▶ _WORK TO BE COMPLETED_
Among the lines of data below, reproduce only those from the one with "HPr is a small" through the one with "Structures and outcomes", exactly as they stand, both ends included.

Data records
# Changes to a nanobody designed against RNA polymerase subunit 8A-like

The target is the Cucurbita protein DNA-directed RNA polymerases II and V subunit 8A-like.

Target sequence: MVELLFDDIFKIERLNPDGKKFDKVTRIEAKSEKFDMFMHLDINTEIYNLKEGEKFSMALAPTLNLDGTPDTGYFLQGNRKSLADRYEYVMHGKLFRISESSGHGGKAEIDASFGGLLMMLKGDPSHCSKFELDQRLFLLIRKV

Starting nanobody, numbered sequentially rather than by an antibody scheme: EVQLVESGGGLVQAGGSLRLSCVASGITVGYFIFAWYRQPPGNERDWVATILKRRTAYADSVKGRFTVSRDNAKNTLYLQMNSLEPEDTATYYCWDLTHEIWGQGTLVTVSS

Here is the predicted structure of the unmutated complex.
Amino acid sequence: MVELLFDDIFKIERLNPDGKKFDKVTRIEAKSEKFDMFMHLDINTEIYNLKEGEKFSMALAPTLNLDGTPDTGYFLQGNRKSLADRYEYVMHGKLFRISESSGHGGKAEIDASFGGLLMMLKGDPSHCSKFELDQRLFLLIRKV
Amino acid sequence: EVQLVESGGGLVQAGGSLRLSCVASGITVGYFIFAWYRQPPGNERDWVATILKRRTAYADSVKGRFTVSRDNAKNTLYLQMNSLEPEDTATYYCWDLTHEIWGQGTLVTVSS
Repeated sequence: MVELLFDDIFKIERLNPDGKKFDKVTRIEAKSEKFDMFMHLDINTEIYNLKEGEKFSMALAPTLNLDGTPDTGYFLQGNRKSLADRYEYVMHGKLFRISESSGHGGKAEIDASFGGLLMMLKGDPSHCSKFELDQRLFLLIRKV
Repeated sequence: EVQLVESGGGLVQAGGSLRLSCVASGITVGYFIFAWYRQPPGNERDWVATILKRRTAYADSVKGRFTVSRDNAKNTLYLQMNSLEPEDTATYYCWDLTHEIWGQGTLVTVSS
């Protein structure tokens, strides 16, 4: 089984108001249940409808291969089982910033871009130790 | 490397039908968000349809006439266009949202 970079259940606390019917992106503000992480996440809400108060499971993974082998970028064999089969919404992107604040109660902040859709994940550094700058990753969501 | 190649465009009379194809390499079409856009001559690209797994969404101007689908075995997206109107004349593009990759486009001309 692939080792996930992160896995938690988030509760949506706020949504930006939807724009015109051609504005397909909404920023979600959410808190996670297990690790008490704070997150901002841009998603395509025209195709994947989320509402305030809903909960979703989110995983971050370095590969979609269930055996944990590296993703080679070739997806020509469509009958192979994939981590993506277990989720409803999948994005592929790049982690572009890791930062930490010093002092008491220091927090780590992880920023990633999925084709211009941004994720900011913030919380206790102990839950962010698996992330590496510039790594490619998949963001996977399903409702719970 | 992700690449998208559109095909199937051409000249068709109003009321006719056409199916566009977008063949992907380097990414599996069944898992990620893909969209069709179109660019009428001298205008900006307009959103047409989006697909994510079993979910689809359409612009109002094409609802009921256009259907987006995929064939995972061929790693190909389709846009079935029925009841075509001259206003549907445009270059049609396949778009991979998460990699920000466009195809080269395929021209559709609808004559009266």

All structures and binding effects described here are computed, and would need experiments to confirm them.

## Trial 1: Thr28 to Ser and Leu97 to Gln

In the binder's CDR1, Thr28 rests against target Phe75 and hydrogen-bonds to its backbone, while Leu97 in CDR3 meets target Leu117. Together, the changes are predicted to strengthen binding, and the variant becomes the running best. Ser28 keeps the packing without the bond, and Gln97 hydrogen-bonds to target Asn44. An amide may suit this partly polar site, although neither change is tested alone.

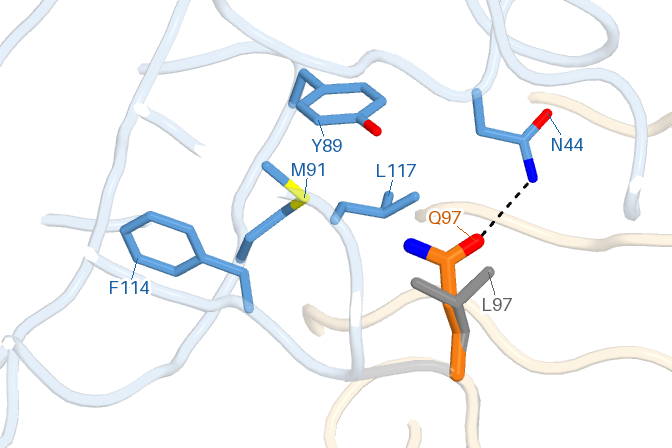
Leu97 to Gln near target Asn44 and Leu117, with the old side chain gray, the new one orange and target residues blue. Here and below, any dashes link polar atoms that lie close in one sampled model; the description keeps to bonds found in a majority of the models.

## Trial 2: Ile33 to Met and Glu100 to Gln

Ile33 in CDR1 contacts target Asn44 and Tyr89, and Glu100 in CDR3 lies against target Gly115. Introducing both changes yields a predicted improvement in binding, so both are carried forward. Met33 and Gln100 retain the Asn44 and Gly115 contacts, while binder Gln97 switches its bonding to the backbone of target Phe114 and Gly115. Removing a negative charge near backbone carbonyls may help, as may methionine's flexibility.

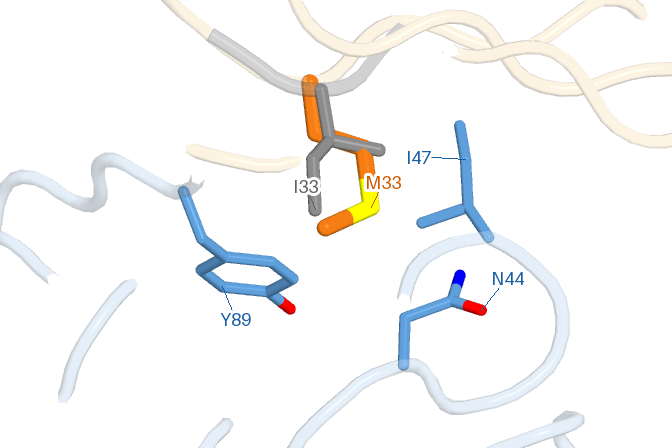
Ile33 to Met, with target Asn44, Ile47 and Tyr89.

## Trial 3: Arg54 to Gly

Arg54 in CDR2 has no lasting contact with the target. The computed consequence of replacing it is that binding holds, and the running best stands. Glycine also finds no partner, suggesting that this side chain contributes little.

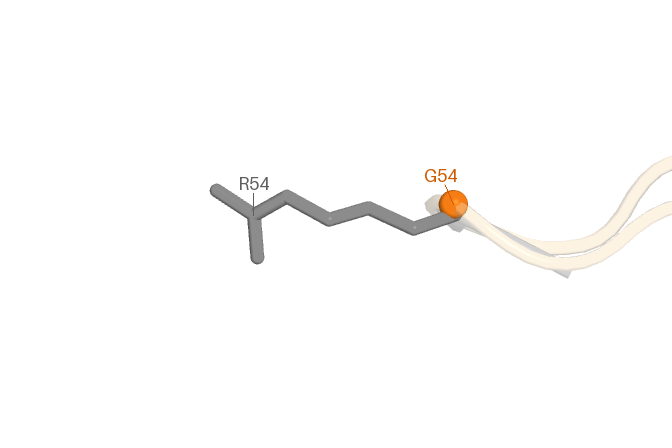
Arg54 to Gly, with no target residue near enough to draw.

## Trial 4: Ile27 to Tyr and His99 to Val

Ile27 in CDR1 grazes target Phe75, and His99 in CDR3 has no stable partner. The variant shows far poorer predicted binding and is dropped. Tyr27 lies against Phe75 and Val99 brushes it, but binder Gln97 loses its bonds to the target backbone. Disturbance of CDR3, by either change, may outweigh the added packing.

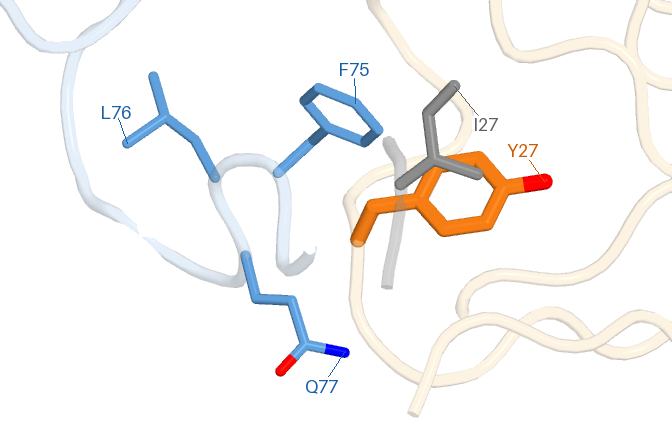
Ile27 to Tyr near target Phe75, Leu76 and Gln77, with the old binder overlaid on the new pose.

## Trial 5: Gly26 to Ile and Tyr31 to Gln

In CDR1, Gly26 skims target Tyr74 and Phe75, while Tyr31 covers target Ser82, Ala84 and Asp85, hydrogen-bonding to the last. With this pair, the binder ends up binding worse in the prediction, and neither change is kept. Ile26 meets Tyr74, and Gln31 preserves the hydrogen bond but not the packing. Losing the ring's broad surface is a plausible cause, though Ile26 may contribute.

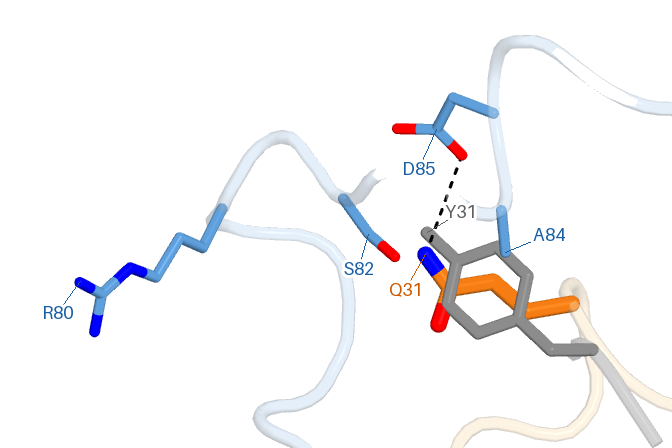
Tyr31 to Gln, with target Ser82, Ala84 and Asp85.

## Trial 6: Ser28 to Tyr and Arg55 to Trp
...
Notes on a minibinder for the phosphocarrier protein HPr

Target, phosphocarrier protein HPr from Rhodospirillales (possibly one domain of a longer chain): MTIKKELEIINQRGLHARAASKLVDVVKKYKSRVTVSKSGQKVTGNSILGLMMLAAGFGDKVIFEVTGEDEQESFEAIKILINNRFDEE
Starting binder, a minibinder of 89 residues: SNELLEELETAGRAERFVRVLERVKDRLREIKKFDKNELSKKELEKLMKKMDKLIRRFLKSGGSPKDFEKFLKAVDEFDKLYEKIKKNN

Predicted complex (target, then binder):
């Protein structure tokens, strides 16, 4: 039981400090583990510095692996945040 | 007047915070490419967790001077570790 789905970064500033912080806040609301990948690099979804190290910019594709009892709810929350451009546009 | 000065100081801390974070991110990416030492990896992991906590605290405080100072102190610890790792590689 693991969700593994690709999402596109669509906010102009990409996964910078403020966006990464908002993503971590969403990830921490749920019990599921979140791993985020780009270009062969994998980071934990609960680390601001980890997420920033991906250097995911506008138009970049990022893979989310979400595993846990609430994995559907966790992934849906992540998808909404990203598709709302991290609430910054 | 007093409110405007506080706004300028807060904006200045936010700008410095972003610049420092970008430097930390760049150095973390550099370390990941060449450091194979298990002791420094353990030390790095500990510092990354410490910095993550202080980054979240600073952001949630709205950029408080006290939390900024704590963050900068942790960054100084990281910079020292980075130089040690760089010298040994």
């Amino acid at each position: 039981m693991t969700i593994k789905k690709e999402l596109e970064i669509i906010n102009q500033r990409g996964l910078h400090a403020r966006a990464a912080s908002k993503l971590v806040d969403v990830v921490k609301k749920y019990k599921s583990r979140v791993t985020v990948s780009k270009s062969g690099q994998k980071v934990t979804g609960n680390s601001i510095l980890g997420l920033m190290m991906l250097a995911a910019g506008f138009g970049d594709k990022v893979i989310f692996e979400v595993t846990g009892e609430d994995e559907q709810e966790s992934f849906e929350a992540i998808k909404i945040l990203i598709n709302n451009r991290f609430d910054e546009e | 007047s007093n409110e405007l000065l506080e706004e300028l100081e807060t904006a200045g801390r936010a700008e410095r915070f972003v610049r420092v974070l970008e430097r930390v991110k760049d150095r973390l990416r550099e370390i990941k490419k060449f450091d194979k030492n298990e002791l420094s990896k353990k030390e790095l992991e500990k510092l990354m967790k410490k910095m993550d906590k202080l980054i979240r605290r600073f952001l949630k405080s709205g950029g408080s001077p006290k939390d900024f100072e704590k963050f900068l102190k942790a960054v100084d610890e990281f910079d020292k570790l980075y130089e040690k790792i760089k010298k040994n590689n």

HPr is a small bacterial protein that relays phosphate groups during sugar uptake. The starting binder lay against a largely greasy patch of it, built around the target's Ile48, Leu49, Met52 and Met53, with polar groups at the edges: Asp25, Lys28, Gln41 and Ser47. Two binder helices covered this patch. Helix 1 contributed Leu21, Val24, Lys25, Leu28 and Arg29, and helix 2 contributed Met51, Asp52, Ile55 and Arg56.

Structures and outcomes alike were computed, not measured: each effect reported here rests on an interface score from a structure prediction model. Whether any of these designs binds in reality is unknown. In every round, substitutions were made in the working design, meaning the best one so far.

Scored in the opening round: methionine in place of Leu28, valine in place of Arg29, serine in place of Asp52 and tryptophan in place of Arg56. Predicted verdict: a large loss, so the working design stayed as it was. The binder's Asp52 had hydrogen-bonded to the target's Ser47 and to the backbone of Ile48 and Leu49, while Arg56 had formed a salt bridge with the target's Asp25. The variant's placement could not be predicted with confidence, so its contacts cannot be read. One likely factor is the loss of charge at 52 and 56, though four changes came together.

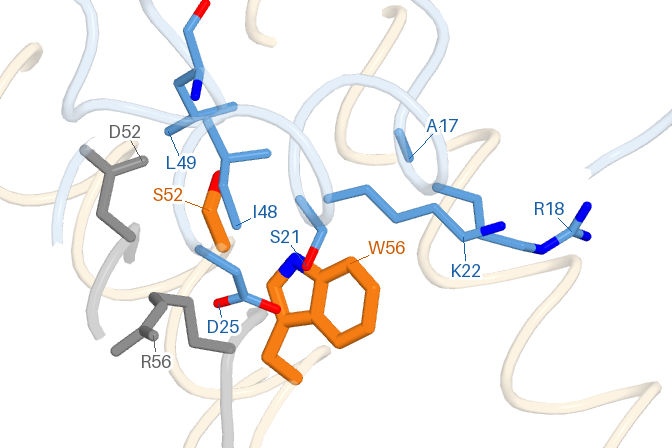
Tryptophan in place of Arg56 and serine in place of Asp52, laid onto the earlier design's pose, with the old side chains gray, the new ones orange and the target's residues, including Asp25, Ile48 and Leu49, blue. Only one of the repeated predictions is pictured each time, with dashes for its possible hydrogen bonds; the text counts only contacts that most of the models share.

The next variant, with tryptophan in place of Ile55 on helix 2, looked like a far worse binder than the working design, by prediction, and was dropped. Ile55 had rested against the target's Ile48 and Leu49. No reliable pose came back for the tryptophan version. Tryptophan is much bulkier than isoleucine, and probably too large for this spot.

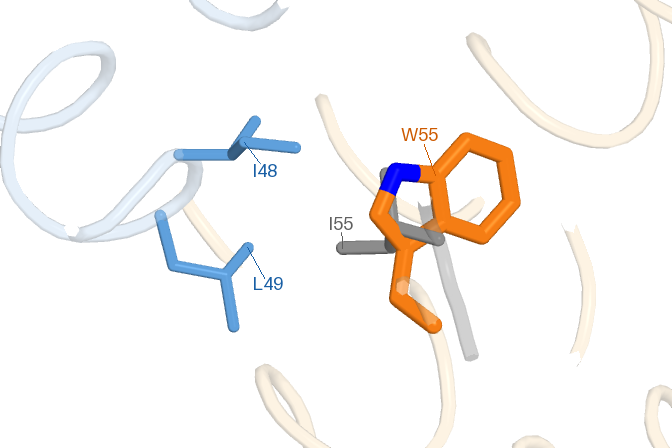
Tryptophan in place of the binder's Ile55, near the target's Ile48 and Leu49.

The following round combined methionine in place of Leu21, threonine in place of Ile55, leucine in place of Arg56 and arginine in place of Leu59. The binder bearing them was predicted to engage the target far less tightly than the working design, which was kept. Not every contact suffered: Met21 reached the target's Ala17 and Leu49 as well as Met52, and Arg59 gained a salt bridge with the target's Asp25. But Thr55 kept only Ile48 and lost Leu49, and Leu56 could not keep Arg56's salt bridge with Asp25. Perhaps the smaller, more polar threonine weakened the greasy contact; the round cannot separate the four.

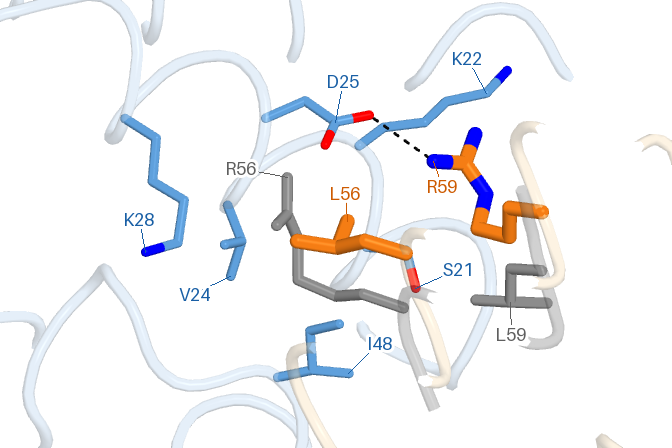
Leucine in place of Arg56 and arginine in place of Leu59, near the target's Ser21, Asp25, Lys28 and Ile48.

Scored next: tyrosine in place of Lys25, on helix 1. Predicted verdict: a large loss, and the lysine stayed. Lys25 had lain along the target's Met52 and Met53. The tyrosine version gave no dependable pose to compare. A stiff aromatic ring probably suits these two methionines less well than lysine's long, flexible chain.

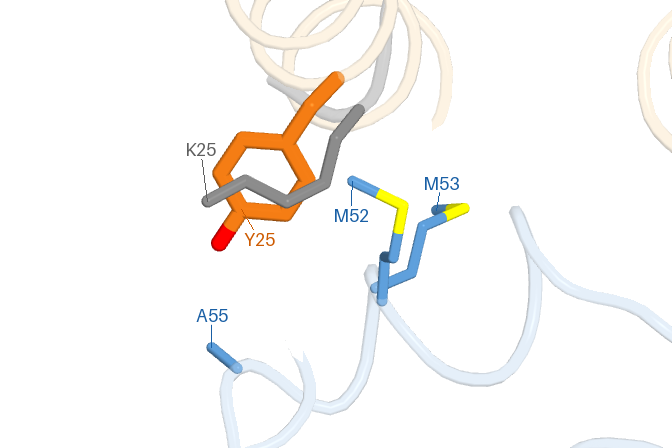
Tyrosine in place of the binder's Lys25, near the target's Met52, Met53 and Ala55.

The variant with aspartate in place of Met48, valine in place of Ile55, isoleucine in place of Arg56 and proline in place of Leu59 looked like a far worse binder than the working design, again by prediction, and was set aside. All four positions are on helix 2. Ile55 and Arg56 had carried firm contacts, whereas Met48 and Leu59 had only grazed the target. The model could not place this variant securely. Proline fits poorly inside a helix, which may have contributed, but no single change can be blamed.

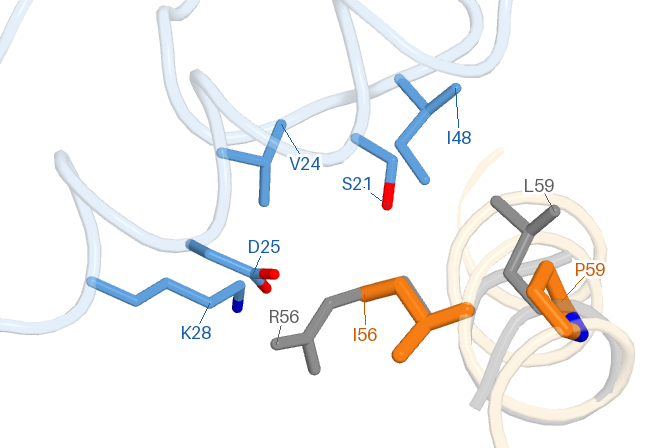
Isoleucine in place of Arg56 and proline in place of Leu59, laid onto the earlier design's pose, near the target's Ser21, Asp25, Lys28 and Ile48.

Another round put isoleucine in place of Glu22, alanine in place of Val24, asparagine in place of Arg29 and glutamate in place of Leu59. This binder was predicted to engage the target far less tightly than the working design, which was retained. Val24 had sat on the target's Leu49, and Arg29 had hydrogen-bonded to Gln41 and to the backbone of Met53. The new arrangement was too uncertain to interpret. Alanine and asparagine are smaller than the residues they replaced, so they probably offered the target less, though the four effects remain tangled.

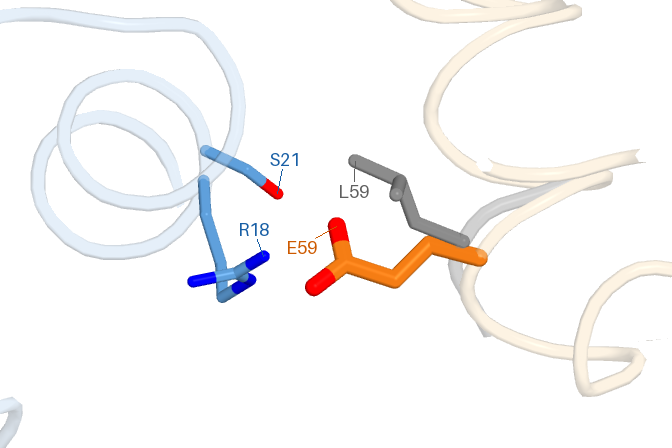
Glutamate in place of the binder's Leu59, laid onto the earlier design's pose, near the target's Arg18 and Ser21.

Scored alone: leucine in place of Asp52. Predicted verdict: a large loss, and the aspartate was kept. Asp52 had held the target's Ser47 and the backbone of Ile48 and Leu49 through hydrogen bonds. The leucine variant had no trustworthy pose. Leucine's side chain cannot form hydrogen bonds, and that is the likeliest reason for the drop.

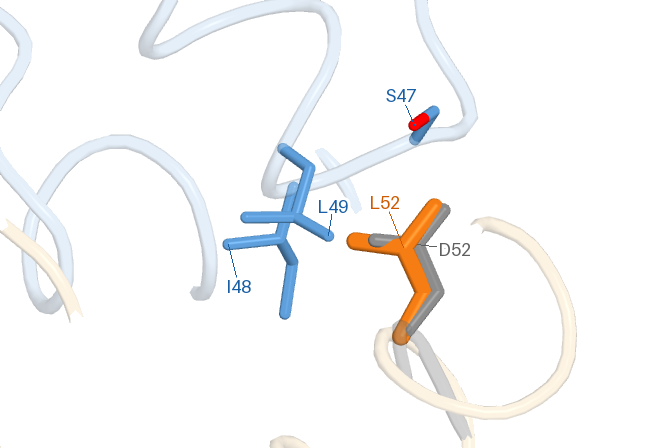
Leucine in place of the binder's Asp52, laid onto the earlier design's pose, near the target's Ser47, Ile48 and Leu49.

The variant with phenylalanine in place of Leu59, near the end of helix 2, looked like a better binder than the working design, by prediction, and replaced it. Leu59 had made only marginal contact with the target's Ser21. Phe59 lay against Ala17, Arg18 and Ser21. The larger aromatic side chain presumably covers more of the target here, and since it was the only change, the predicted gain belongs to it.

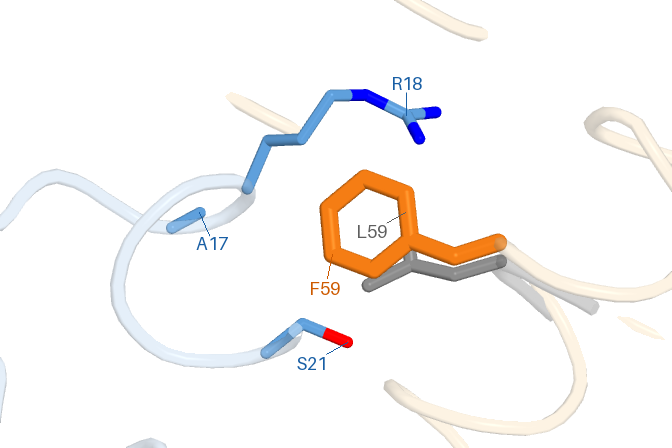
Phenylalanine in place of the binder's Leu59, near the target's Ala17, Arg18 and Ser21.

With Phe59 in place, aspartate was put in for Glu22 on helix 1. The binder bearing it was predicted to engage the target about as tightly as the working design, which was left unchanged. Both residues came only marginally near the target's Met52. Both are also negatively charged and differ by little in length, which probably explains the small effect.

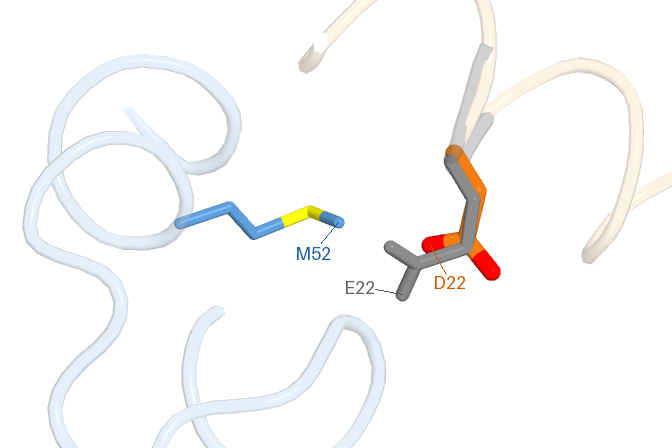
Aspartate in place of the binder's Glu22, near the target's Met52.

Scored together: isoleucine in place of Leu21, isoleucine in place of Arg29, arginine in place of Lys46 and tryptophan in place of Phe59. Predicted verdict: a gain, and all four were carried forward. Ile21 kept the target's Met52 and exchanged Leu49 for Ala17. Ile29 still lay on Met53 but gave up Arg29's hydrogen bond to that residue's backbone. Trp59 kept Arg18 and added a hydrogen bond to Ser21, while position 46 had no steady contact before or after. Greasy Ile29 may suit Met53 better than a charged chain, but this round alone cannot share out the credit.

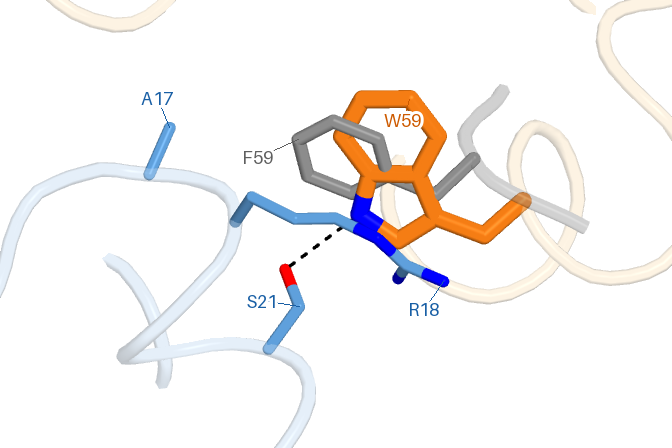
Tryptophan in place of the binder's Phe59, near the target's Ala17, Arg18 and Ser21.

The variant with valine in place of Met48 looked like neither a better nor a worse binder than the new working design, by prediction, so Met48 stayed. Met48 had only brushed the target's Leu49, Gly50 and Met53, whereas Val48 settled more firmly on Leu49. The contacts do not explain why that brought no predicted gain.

▶ _RESPONSE FOR THIS EXERCISE_
HPr is a small bacterial protein that relays phosphate groups during sugar uptake. The starting binder lay against a largely greasy patch of it, built around the target's Ile48, Leu49, Met52 and Met53, with polar groups at the edges: Asp25, Lys28, Gln41 and Ser47. Two binder helices covered this patch. Helix 1 contributed Leu21, Val24, Lys25, Leu28 and Arg29, and helix 2 contributed Met51, Asp52, Ile55 and Arg56.

Structures and outcomes alike were computed, not measured: each effect reported here rests on an interface score from a structure prediction model. Whether any of these designs binds in reality is unknown. In every round, substitutions were made in the working design, meaning the best one so far.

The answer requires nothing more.